### Required action
Scan the material below for the string "next", and copy every line where it shows up.

### Records to process
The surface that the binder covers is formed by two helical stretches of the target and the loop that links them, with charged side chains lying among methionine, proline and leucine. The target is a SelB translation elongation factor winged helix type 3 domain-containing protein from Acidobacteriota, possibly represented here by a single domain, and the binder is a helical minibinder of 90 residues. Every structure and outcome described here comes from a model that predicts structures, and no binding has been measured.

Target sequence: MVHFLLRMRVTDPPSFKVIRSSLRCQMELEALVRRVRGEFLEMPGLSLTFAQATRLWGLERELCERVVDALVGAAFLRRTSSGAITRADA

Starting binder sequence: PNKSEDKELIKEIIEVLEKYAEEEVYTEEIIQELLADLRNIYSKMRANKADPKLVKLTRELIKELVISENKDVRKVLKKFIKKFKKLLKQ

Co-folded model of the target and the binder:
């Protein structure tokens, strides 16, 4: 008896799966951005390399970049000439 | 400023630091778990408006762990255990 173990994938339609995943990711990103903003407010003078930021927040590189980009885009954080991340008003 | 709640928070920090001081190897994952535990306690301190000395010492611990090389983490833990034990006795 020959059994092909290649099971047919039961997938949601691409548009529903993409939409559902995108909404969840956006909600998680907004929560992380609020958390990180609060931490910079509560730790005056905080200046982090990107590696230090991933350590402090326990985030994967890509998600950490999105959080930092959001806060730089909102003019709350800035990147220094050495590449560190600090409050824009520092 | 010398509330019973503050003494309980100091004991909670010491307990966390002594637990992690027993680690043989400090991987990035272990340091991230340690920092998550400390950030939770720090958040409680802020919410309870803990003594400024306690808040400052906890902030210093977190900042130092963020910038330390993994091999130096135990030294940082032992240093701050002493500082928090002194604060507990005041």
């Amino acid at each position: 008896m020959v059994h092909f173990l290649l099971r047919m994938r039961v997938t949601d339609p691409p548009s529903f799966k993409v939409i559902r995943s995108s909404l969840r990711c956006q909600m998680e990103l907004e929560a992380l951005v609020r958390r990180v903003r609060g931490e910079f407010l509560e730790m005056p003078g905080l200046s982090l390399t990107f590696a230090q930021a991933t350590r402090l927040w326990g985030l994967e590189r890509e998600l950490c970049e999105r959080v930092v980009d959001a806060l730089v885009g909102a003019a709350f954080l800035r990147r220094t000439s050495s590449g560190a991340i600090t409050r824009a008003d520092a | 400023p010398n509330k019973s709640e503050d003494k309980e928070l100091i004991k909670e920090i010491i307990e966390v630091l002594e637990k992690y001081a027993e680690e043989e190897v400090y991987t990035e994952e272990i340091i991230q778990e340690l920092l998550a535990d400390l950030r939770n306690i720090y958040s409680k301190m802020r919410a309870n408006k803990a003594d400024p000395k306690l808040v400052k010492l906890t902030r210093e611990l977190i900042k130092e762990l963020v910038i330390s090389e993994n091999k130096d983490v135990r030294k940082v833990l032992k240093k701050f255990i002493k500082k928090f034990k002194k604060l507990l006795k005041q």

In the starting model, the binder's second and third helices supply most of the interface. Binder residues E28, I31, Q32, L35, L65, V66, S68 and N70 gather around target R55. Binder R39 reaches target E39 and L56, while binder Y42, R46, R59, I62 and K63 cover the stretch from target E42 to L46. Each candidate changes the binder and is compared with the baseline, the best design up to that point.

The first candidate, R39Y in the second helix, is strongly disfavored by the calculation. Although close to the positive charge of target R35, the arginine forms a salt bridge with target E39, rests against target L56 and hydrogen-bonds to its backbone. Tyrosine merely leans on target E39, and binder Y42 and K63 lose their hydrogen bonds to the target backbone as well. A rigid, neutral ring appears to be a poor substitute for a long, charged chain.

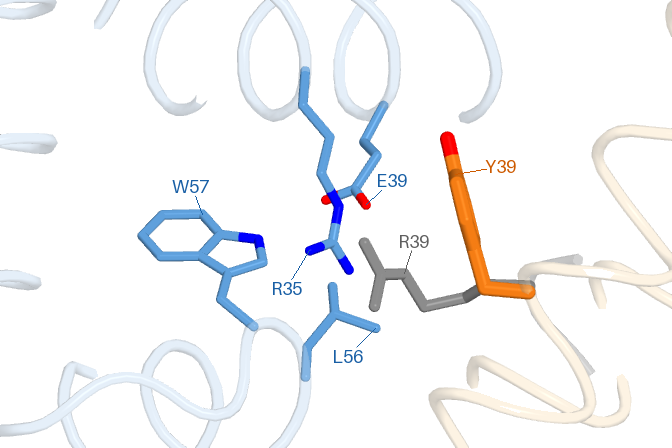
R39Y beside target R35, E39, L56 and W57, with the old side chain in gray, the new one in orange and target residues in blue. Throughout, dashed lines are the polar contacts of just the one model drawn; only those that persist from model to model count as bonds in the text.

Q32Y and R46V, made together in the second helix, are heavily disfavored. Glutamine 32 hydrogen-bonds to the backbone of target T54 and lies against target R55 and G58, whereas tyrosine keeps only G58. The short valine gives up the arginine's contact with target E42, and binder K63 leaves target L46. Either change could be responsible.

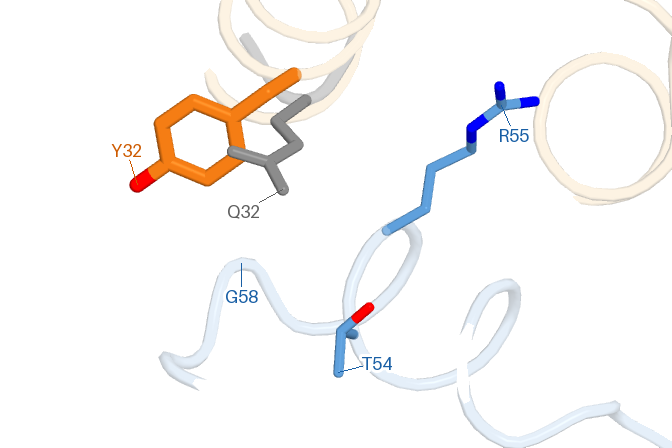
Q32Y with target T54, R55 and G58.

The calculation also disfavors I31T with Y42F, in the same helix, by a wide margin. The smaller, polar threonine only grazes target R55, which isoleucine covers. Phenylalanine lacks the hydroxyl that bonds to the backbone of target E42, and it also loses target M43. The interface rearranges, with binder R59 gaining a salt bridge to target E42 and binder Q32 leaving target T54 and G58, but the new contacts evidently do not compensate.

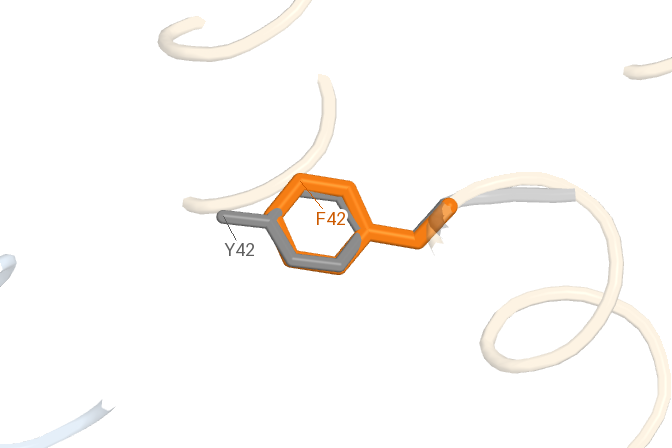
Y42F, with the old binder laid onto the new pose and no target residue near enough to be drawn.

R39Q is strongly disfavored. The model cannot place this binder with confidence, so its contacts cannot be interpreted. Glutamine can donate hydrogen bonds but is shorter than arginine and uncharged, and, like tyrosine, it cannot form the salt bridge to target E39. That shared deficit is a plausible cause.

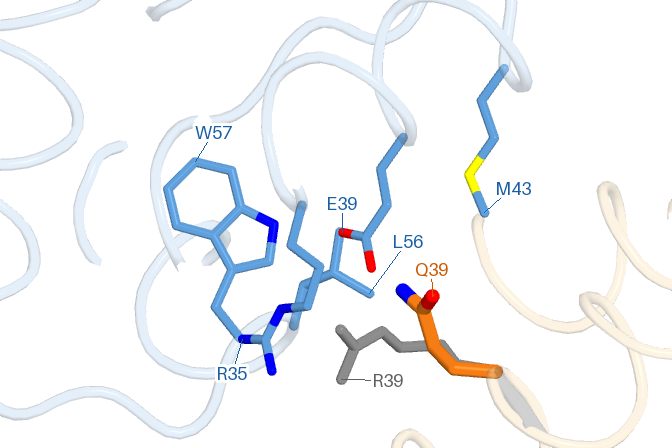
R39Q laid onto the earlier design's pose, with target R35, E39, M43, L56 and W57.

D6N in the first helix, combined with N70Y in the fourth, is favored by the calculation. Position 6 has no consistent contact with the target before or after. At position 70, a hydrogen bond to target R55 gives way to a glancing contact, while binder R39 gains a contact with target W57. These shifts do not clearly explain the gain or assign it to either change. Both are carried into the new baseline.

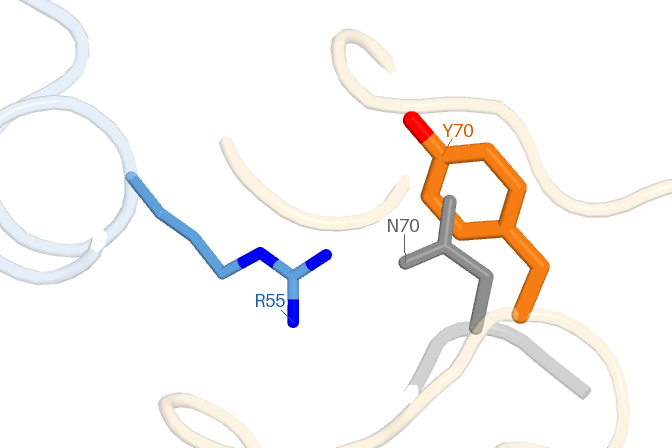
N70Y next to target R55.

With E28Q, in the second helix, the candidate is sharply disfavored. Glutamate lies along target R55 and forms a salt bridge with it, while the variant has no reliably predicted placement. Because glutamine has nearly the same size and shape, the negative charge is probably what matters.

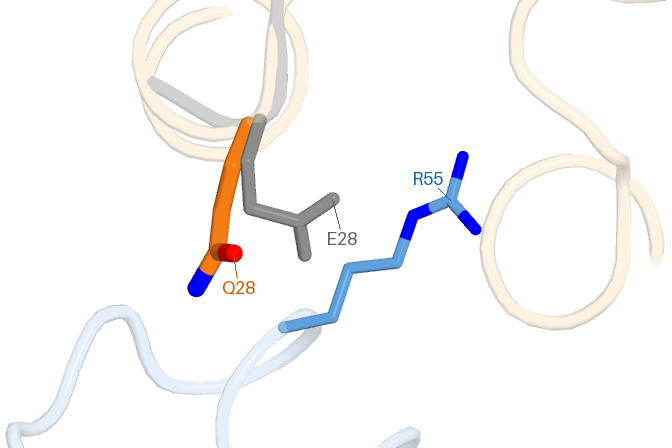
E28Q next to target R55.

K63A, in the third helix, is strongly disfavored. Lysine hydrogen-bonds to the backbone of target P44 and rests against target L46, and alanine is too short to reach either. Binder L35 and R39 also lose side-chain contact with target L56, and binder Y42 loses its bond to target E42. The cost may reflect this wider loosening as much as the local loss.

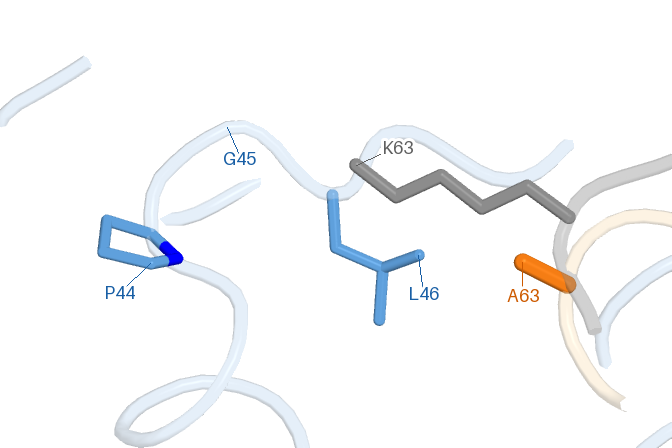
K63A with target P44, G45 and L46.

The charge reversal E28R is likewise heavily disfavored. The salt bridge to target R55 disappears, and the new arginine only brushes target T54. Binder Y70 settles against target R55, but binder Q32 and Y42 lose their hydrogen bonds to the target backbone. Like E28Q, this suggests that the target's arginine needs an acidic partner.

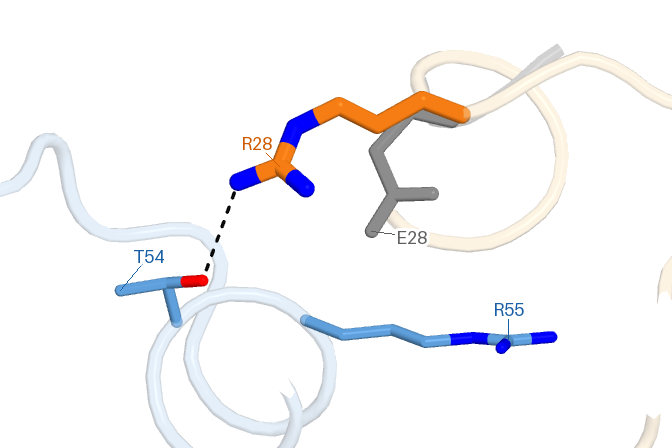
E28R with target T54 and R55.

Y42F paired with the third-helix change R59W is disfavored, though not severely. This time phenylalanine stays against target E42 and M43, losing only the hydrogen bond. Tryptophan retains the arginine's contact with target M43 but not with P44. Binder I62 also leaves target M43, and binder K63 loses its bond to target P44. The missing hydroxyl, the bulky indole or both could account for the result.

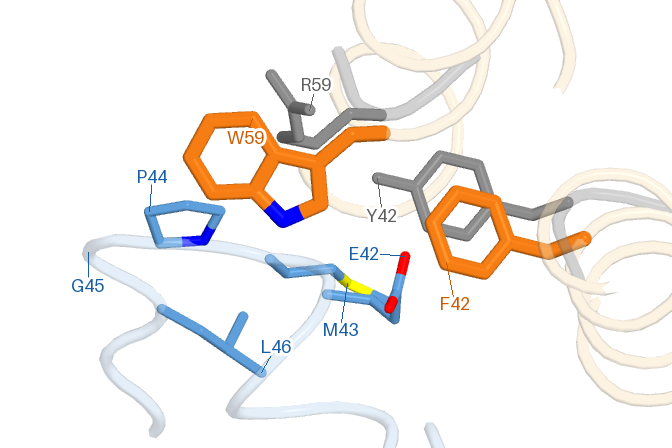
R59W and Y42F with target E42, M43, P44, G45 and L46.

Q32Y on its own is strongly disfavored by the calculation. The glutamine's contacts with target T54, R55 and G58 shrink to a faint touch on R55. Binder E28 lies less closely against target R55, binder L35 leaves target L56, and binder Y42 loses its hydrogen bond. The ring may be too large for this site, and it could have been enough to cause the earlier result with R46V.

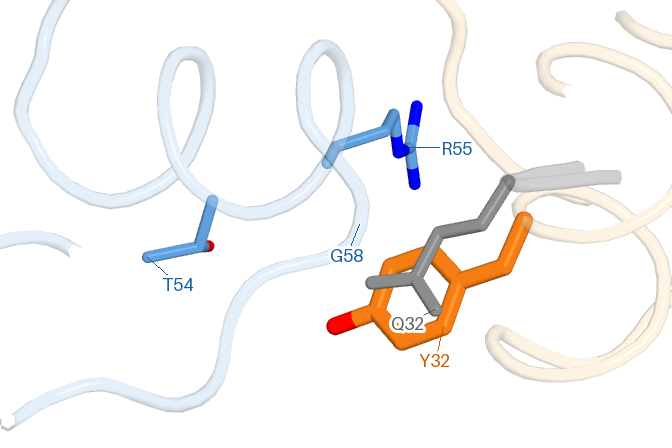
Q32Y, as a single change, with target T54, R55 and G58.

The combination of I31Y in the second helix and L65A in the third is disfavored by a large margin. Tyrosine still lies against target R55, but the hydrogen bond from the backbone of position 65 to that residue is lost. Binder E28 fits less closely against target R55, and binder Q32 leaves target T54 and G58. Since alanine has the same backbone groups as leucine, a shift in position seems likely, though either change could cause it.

### Answer to this exercise
N70Y next to target R55.
E28Q next to target R55.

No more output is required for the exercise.